Ms Cohen managed to qualify for a treatment early this year but is determined to access an assisted death overseas if her health deteriorates and her quality of life significantly declines.
"I've had a great six years since diagnosis and have been extremely lucky with the treatment options available but I'm also aware that these treatment options are narrowing," she said.
"I don't know what is going to happen to me but I don't want to leave the end of my life to chance.
"If there is something I can do to empower myself to have the best death I can possibly have I will do that.
"Although I'm highly unlikely to see change in NSW before I die I hope that my story will help assisted dying to become a legitimate end of life option one day."
Ms Cohen was diagnosed with lung cancer in 2013 during a routine X-ray to find out why she wasn't recovering from a bout of the flu.
She was working as the manager of Sea Acres Rainforest Centre in Port Macquarie at the time. Fit and supposedly healthy.
There are Australians who do not die a good death, they die in extreme physical pain that cannot be resolved by palliation.
- Janet Cohen
"What was going through my mind was here I am a healthy, non-smoker, why is it happening," she said.
"Life is messy.
"We like to think we are in control of our lives and to a certain degree we are because we have the ability to make choices in our lives but ultimately we are not in control and stuff happens that we don't necessarily want to happen."'
She acknowledges suffering is part of life.
"If you go through life without being wounded in some way that would be unbelievable," she said.
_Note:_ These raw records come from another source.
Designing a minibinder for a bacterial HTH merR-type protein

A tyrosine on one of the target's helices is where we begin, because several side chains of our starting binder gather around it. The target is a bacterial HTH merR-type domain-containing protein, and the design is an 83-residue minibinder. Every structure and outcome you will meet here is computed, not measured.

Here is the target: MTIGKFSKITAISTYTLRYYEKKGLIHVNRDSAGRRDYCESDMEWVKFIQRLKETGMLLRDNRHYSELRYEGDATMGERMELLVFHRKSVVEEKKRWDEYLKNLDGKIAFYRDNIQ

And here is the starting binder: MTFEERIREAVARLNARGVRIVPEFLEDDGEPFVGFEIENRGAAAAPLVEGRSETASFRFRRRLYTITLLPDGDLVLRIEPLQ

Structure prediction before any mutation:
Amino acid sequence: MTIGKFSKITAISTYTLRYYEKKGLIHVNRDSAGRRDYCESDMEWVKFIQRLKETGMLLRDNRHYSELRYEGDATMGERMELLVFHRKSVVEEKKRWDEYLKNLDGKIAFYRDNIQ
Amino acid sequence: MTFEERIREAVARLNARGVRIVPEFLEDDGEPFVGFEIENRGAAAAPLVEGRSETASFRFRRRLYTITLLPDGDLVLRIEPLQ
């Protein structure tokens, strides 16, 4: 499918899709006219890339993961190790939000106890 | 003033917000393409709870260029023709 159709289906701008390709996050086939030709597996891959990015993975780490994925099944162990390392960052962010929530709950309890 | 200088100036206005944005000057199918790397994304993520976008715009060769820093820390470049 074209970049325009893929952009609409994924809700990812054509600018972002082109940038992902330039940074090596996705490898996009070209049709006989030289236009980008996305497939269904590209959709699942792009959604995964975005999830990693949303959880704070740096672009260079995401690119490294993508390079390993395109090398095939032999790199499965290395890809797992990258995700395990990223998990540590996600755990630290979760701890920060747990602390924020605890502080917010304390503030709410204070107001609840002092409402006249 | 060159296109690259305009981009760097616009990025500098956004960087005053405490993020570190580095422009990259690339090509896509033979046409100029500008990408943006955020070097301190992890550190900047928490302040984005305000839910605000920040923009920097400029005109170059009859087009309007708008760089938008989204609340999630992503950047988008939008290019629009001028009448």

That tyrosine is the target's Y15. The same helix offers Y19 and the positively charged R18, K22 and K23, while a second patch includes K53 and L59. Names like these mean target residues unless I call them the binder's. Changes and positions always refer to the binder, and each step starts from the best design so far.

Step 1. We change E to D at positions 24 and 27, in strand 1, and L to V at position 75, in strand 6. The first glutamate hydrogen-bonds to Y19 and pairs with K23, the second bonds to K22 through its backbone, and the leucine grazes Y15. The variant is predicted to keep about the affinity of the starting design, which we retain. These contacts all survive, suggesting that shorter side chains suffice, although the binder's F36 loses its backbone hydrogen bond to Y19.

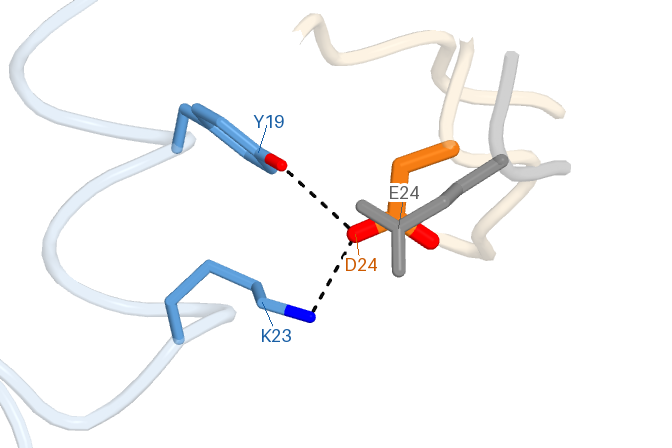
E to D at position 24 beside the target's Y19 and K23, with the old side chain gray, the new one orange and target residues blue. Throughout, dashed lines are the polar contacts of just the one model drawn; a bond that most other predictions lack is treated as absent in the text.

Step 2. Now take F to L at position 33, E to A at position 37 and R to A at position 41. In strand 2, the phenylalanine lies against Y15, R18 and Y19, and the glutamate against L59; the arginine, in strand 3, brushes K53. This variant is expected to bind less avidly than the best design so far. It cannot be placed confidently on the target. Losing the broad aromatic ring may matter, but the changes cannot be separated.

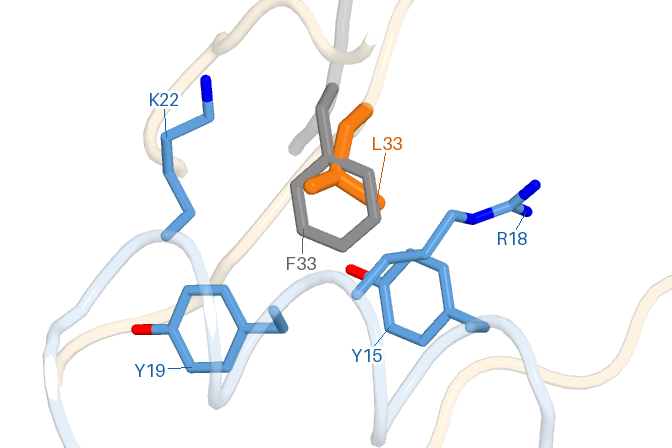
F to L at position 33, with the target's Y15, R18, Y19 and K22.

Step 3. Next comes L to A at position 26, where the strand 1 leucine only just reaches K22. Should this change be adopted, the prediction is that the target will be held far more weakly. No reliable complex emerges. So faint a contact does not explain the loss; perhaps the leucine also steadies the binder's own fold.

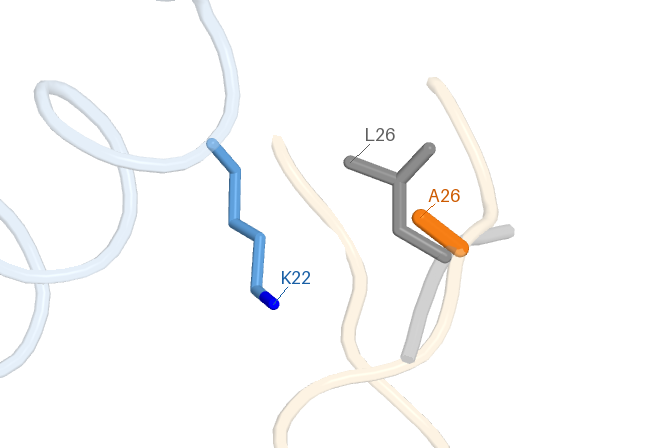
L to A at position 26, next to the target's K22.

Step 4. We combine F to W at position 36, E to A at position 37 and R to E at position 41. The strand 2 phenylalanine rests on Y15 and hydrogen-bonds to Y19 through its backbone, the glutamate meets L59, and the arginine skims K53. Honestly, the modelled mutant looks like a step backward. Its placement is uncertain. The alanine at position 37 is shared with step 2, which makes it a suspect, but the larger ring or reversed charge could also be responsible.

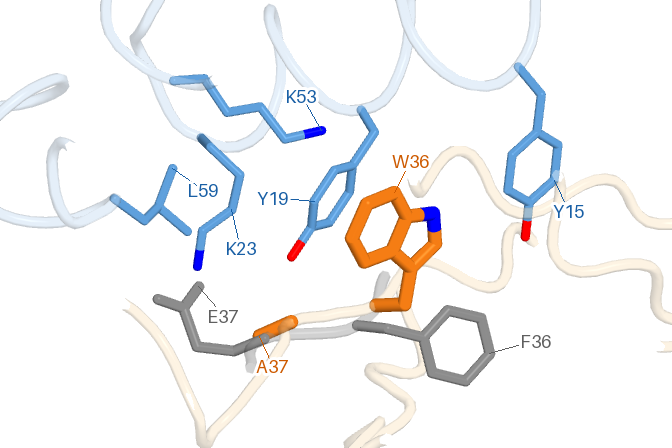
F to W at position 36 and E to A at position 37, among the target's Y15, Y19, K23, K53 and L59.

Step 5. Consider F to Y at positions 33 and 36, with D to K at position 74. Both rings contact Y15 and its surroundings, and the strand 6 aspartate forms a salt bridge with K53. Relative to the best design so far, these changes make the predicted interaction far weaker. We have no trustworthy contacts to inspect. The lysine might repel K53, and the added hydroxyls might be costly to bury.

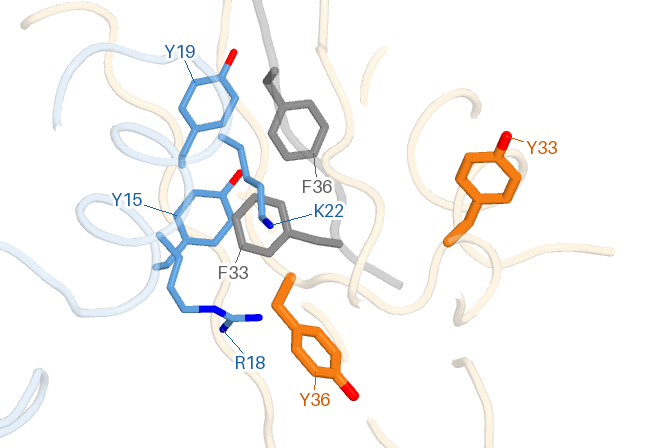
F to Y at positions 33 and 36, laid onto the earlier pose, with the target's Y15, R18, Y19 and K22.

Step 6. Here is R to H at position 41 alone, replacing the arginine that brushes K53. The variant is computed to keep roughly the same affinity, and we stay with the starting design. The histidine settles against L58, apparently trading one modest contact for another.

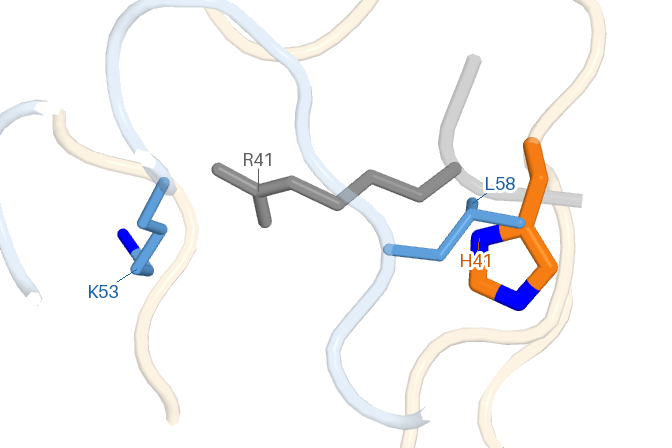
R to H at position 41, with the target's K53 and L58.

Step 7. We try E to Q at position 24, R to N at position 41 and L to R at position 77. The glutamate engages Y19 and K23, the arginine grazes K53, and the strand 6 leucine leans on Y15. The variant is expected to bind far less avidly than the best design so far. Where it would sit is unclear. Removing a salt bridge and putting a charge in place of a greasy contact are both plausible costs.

But she says some of the suffering that some terminally ill people go through at the end of their life is "unnecessary, pointless and damaging for many years for their family and friends".
She is adamant assisted dying should be an option in NSW.
"There are Australians who do not die a good death, they die in extreme physical pain that cannot be resolved by palliation," she said.
"As far as I'm concerned it should not be an either/or in terms of improving palliative care or voluntary assisted dying.
"It should be part of the palliative care system, there should be a suite of options you should have access to if you are dying."
She rejects the notion that assisted dying legislation could lead to elder abuse or an increase in suicide.
Ms Cohen said legislation would have enough "checks and balances" to ensure it would only be an option for the terminally ill.
"It is absolutely clear there are so many checks and balances in the legislation that specify you have to have a terminal illness, a certain period of time to live and you have to be diagnosed and assessed by professionals."
Ms Cohen becomes visibly upset when asked what she would say to NSW MPs.
"My message to legislators is the longer they leave it the more Australians there are dying in unnecessary pain and in a very undignified way," she said.
"Parliament is clearly ignoring the views of voters on this issue."
She urges politicians to be brave and consider the views of voters.
"There are people out there in the community who are fighting the battle of our lives, not a skirmish in parliament" she said.
"This issue shouldn't be the realm of party politics."
In 2017 a cross-party bill to legalise voluntary assisted dying failed to pass the New South Wales' Upper House by a single vote.
The bill would have allowed terminally ill patients over the age of 25 to end their own lives with the help of doctors.
Members of parliament were given a conscience vote on the issue.
The Premier Gladys Berejiklian has ruled out any conscience votes this parliamentary term after the bitter debate over abortion law reform threatened to derail her leadership.
Dying with Dignity last week wrote to several state MPs asking them to revive the former NSW Parliamentary Working Group on Assisted Dying and meet with terminally ill members of the community.
The advocacy group has been pushing for legislation allowing terminally ill people the choice of a medically assisted death.
The Port News contacted Port Macquarie MP Leslie Williams for comment. She was unavailable.